Records to process
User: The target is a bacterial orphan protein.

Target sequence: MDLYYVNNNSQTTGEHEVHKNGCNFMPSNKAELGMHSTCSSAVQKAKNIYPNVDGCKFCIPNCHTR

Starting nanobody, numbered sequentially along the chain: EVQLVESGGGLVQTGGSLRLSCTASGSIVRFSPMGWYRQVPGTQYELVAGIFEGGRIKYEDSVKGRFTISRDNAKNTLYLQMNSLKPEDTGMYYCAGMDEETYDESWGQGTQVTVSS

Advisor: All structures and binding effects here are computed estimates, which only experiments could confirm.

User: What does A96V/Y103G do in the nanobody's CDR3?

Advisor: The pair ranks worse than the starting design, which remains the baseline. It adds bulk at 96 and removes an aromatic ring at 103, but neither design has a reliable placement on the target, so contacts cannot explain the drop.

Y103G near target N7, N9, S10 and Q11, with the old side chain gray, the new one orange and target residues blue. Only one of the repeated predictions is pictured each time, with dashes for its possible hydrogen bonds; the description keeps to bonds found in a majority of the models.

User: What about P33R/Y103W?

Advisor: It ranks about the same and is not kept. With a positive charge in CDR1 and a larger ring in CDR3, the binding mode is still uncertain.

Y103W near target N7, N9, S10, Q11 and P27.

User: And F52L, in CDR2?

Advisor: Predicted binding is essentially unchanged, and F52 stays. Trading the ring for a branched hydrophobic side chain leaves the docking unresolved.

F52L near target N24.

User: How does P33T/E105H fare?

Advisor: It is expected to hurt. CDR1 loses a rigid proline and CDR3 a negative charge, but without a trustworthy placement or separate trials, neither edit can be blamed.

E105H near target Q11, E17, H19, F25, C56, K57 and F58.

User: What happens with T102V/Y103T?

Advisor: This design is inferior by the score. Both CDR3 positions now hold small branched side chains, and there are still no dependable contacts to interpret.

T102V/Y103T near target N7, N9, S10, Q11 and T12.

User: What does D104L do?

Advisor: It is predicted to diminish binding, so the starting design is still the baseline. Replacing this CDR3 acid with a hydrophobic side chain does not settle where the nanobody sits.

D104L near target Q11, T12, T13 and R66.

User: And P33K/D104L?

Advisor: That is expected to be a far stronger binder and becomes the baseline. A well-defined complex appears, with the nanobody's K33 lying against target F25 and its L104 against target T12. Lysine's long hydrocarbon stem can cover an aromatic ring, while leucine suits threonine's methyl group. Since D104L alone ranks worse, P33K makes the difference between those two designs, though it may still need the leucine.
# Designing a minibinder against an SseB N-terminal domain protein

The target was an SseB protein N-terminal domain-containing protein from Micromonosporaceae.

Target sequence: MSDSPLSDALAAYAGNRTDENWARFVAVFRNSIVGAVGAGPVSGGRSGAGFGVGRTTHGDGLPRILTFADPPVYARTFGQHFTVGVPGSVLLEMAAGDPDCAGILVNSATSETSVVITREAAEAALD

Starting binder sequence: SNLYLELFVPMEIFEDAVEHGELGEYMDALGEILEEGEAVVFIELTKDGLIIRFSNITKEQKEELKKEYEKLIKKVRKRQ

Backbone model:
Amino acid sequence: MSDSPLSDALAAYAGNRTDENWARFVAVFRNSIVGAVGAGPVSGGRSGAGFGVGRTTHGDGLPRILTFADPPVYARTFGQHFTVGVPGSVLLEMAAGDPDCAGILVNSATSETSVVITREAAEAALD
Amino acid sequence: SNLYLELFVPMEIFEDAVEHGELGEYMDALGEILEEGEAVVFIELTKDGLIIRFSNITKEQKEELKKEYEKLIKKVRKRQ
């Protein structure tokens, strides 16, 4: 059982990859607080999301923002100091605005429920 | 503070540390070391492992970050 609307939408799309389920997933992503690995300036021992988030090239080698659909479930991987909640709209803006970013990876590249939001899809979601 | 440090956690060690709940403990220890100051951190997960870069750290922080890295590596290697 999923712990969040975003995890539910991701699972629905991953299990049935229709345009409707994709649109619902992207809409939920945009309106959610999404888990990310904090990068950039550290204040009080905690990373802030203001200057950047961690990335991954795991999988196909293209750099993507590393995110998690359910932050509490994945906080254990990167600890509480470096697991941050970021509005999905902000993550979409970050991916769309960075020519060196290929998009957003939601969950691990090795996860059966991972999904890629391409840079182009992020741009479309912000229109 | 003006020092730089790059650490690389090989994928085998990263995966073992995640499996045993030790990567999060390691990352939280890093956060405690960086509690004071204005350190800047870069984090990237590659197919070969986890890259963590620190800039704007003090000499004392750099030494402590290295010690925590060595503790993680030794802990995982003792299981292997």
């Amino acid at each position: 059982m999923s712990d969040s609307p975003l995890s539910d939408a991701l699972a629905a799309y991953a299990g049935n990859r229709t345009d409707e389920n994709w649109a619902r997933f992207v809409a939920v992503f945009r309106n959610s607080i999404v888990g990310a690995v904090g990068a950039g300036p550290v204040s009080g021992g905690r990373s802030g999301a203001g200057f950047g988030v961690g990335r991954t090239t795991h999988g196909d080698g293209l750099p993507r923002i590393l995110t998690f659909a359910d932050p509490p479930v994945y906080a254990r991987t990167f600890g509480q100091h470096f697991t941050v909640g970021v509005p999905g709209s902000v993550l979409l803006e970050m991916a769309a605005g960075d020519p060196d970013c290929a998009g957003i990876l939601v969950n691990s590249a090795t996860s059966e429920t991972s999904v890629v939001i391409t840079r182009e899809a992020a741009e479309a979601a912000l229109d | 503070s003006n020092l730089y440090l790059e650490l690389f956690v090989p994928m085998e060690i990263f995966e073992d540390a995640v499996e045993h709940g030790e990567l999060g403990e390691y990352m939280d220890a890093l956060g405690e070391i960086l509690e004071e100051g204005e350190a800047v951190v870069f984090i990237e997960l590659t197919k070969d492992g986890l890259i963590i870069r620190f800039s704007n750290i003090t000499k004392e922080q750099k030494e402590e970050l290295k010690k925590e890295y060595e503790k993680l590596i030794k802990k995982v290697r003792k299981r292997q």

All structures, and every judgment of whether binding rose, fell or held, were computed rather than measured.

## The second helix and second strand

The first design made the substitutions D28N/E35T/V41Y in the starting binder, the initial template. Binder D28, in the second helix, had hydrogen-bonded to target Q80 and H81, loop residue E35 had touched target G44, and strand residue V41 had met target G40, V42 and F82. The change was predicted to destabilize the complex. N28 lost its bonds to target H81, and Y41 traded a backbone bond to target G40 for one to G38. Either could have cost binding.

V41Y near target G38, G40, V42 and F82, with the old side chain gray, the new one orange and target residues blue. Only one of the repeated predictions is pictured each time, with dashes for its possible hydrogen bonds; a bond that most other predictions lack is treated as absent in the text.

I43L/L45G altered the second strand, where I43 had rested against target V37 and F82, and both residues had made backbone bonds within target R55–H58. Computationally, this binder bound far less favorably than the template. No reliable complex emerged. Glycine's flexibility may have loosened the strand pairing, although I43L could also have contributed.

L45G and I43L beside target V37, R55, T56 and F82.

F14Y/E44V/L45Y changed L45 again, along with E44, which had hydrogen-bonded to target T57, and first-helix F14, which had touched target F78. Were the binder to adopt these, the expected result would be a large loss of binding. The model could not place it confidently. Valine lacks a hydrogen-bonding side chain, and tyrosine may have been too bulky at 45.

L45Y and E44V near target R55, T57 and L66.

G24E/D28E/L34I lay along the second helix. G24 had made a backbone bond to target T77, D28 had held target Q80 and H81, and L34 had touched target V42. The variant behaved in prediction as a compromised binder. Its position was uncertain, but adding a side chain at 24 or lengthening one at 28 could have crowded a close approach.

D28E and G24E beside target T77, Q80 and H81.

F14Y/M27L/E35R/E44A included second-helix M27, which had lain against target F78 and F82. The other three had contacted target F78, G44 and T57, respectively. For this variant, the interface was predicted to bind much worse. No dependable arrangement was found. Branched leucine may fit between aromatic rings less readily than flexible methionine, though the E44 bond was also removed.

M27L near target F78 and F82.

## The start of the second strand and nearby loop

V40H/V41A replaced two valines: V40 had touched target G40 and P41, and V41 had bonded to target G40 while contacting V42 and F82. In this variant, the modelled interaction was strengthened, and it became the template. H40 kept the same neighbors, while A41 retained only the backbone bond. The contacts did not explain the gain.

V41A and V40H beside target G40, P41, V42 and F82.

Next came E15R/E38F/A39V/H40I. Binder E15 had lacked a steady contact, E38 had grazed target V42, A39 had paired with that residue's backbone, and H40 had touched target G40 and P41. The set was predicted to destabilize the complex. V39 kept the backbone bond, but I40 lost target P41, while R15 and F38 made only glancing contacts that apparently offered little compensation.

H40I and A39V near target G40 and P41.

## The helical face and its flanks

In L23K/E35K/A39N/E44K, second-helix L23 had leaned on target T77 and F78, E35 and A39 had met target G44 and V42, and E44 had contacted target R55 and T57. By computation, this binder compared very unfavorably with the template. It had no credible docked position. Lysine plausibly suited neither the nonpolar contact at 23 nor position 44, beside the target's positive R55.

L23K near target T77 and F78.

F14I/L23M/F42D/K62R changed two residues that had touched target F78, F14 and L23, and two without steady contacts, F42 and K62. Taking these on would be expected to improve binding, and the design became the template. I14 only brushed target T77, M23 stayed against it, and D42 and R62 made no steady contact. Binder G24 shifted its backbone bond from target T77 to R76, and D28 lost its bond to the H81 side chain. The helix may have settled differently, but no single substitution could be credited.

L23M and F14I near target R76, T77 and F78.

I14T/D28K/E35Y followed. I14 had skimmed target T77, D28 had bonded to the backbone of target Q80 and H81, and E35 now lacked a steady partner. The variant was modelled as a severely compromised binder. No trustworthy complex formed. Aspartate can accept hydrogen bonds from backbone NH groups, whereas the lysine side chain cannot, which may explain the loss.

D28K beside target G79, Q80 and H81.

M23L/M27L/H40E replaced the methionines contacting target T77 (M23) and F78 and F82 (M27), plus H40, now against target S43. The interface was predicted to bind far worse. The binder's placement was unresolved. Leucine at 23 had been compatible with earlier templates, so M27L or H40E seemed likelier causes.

Exercise description
Would you print exactly, and only, the lines of the data above from the line with "Next came E15R/E38F/A39V/H40I." through the line with "H40I and A39V near target G40 and P41.", inclusive?

Solution for this exercise
Next came E15R/E38F/A39V/H40I. Binder E15 had lacked a steady contact, E38 had grazed target V42, A39 had paired with that residue's backbone, and H40 had touched target G40 and P41. The set was predicted to destabilize the complex. V39 kept the backbone bond, but I40 lost target P41, while R15 and F38 made only glancing contacts that apparently offered little compensation.

H40I and A39V near target G40 and P41.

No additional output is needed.